Based on this new method, they generated new aptamers that bound to viral envelope proteins, HA, of influenza virus. Also, they were able to develop a diagnosis kit that changed a color, indicating the infection of virus like a pregnancy test kit by using a pair of aptamers which bound to different areas of HA. If this kit is used for diagnosis of viral infections, 15 minutes is enough to know the result.

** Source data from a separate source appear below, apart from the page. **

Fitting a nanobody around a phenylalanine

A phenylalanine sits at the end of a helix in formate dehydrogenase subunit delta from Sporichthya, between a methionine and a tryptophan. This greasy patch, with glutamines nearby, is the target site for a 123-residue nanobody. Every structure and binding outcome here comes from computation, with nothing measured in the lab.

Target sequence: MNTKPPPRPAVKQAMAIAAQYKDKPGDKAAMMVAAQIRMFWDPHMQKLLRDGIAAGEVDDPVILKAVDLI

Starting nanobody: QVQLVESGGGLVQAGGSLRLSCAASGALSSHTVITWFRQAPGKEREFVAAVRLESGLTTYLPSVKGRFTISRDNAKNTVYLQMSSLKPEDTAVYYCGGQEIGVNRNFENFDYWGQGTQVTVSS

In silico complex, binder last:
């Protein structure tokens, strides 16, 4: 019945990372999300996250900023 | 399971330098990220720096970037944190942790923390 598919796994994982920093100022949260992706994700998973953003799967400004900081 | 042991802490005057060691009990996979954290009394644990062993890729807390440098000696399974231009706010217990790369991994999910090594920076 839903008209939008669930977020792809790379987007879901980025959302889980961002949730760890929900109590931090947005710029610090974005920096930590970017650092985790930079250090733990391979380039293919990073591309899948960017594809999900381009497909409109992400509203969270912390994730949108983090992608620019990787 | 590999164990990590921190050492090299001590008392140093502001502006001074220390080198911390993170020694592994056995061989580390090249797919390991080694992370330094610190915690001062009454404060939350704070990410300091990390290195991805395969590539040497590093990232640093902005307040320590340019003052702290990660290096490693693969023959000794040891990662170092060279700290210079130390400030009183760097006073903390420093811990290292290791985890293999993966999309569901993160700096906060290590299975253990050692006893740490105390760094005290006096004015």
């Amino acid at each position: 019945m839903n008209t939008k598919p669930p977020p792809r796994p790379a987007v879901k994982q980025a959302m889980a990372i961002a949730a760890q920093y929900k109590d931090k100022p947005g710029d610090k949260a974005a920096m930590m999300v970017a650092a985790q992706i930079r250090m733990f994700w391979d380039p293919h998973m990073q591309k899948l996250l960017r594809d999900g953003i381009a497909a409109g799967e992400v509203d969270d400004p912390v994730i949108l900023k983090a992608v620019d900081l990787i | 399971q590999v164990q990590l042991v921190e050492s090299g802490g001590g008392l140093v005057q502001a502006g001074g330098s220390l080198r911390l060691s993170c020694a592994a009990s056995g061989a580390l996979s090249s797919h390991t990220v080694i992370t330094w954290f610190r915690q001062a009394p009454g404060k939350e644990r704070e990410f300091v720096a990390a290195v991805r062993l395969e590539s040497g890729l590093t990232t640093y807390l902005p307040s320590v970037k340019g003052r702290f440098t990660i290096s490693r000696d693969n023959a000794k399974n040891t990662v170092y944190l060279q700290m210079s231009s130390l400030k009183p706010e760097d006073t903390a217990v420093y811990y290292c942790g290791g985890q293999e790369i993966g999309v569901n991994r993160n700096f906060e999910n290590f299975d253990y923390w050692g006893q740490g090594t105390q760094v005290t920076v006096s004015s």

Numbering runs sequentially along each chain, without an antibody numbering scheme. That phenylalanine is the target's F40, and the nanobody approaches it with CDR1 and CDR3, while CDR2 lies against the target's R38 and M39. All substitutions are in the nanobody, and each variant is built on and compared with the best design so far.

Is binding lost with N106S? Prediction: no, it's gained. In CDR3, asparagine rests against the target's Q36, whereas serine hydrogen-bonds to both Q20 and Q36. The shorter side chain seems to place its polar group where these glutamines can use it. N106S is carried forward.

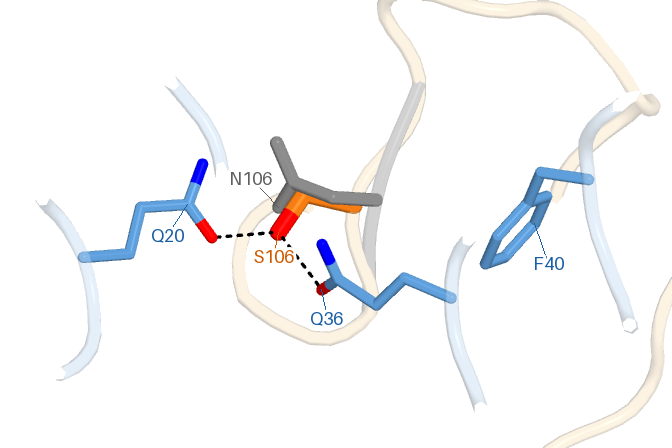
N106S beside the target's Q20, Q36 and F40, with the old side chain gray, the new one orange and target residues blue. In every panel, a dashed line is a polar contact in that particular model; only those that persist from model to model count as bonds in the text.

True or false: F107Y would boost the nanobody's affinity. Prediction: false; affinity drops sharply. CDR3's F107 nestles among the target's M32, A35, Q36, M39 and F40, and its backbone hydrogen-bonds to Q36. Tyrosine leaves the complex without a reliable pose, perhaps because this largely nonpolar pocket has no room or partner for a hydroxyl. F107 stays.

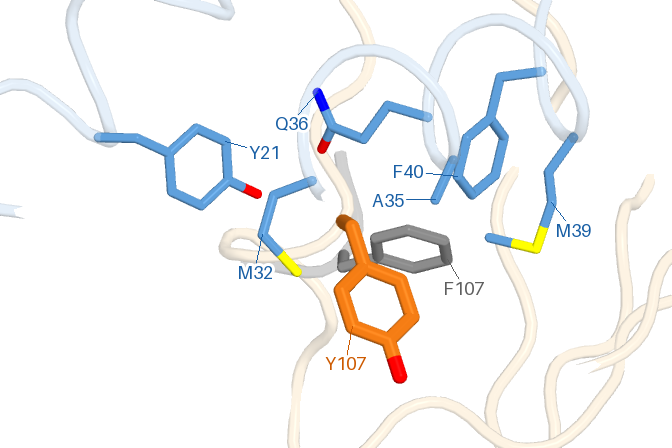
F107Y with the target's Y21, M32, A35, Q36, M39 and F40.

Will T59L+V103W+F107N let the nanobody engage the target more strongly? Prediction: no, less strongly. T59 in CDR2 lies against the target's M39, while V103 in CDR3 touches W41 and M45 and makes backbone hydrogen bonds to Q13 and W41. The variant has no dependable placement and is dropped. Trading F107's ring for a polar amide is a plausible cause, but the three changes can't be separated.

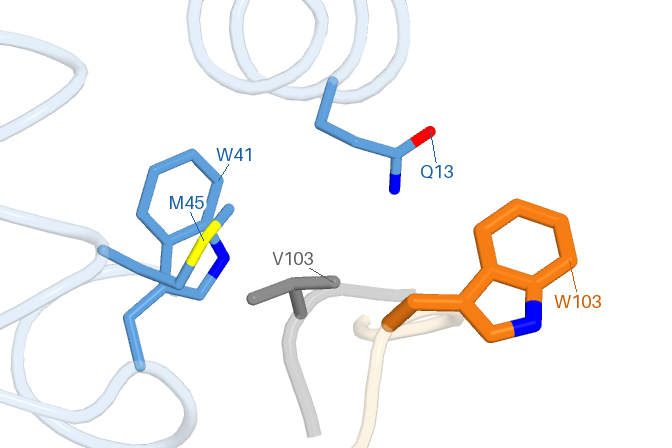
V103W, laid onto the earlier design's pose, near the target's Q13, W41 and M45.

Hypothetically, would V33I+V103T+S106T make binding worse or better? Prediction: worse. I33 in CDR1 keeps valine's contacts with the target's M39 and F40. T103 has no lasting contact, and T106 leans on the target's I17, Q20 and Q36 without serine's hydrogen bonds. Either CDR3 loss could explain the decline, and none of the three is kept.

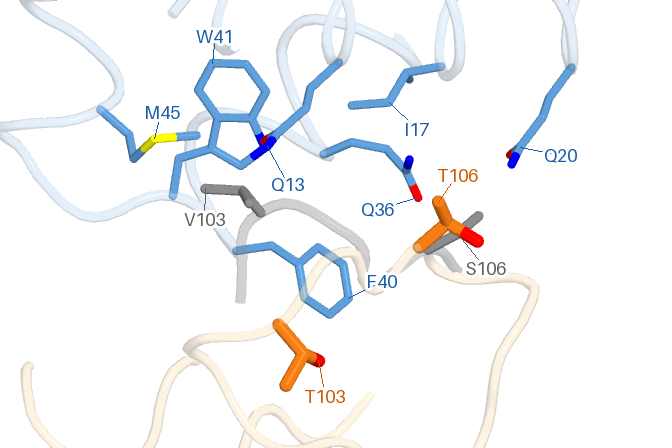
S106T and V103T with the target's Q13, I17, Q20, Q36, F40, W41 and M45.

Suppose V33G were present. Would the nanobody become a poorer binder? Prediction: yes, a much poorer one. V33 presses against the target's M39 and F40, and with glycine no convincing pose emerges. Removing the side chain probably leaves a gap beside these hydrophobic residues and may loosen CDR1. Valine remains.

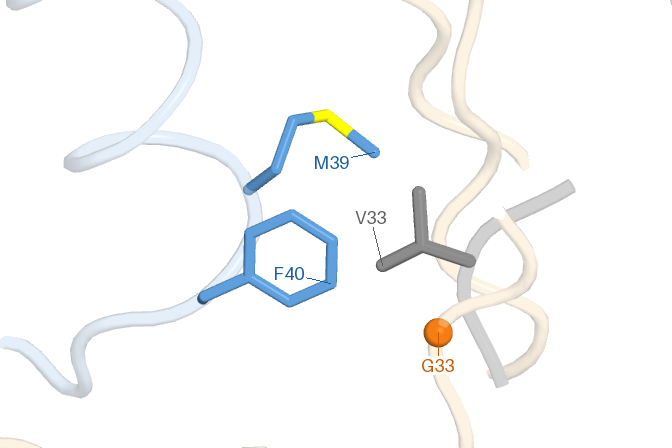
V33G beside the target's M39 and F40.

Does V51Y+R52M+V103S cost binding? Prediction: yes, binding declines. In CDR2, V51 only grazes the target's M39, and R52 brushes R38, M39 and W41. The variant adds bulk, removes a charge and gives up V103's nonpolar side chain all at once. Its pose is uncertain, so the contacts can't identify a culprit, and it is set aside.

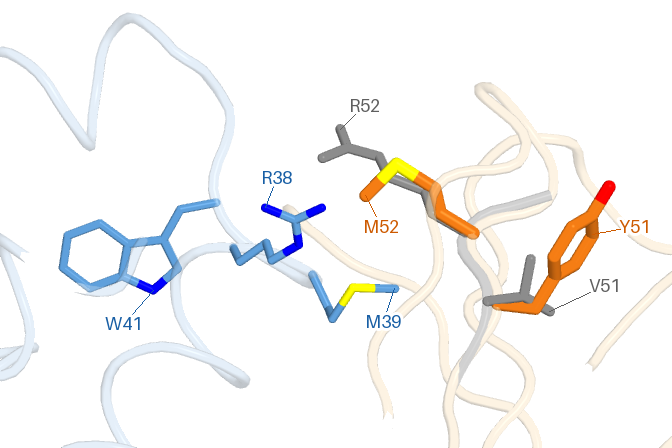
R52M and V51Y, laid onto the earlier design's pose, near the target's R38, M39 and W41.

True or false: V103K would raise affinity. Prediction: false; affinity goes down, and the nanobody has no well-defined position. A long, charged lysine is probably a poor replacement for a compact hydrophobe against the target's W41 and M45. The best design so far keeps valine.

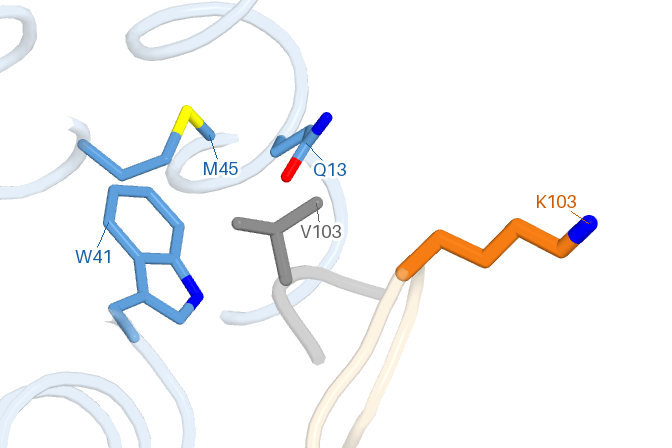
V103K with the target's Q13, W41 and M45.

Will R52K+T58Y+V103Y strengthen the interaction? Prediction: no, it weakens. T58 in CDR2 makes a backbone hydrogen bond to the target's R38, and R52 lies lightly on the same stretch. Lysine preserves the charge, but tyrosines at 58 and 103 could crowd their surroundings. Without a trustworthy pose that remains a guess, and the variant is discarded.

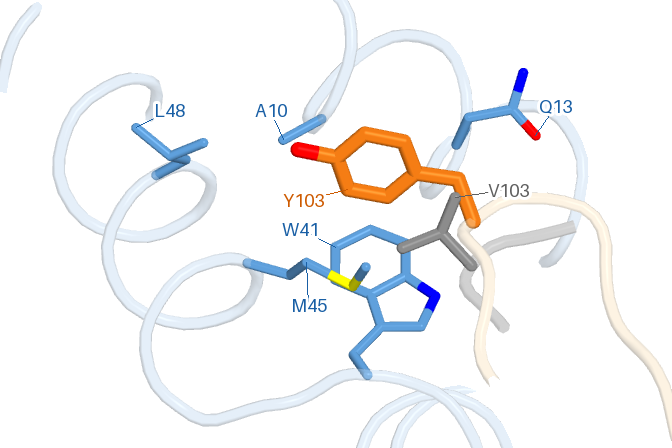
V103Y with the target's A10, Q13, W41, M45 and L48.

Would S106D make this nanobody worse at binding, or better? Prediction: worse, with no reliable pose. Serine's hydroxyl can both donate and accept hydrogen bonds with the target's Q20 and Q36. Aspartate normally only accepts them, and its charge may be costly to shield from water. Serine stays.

“We can develop aptamers that bind to the spike proteins of COVID-19 with high specificity and affinity by using this newly developed viro-SELEX method. And using the aptamers, we can make a quick diagnosis kit. Moreover, these aptamers may also protect healthy cells from COVID-19 infection through interaction and inactivation of spike proteins. In other words, these aptamers could serve as lead molecules for developing a clinical treatment.” said, Prof. Sung Key Jang.

Meanwhile, the research team began developing a diagnostic test for COVID-19 with Korea Research Institute of Chemical Technology, which has the facility to cultivate COVID-19, and Aptamers Science Inc., which developed a KFDA-approved diagnosis of lung cancer for the first time in the world. Their goal is to establish a platform that can rapidly develop diagnosis and treatment of a novel virus such as COVID-19, MERS, and SARS.
 

1. SELEX, Systematic Evolution of Ligands by Exponential Enrichment
It is also known as in vitro evolution. It is a method for generating nucleic acids that can bind to targeted molecules with high affinity.

2. Baculoviruses
This virus is pathogenic to insects but not harmful to humans. It is often used for producing proteins in mass.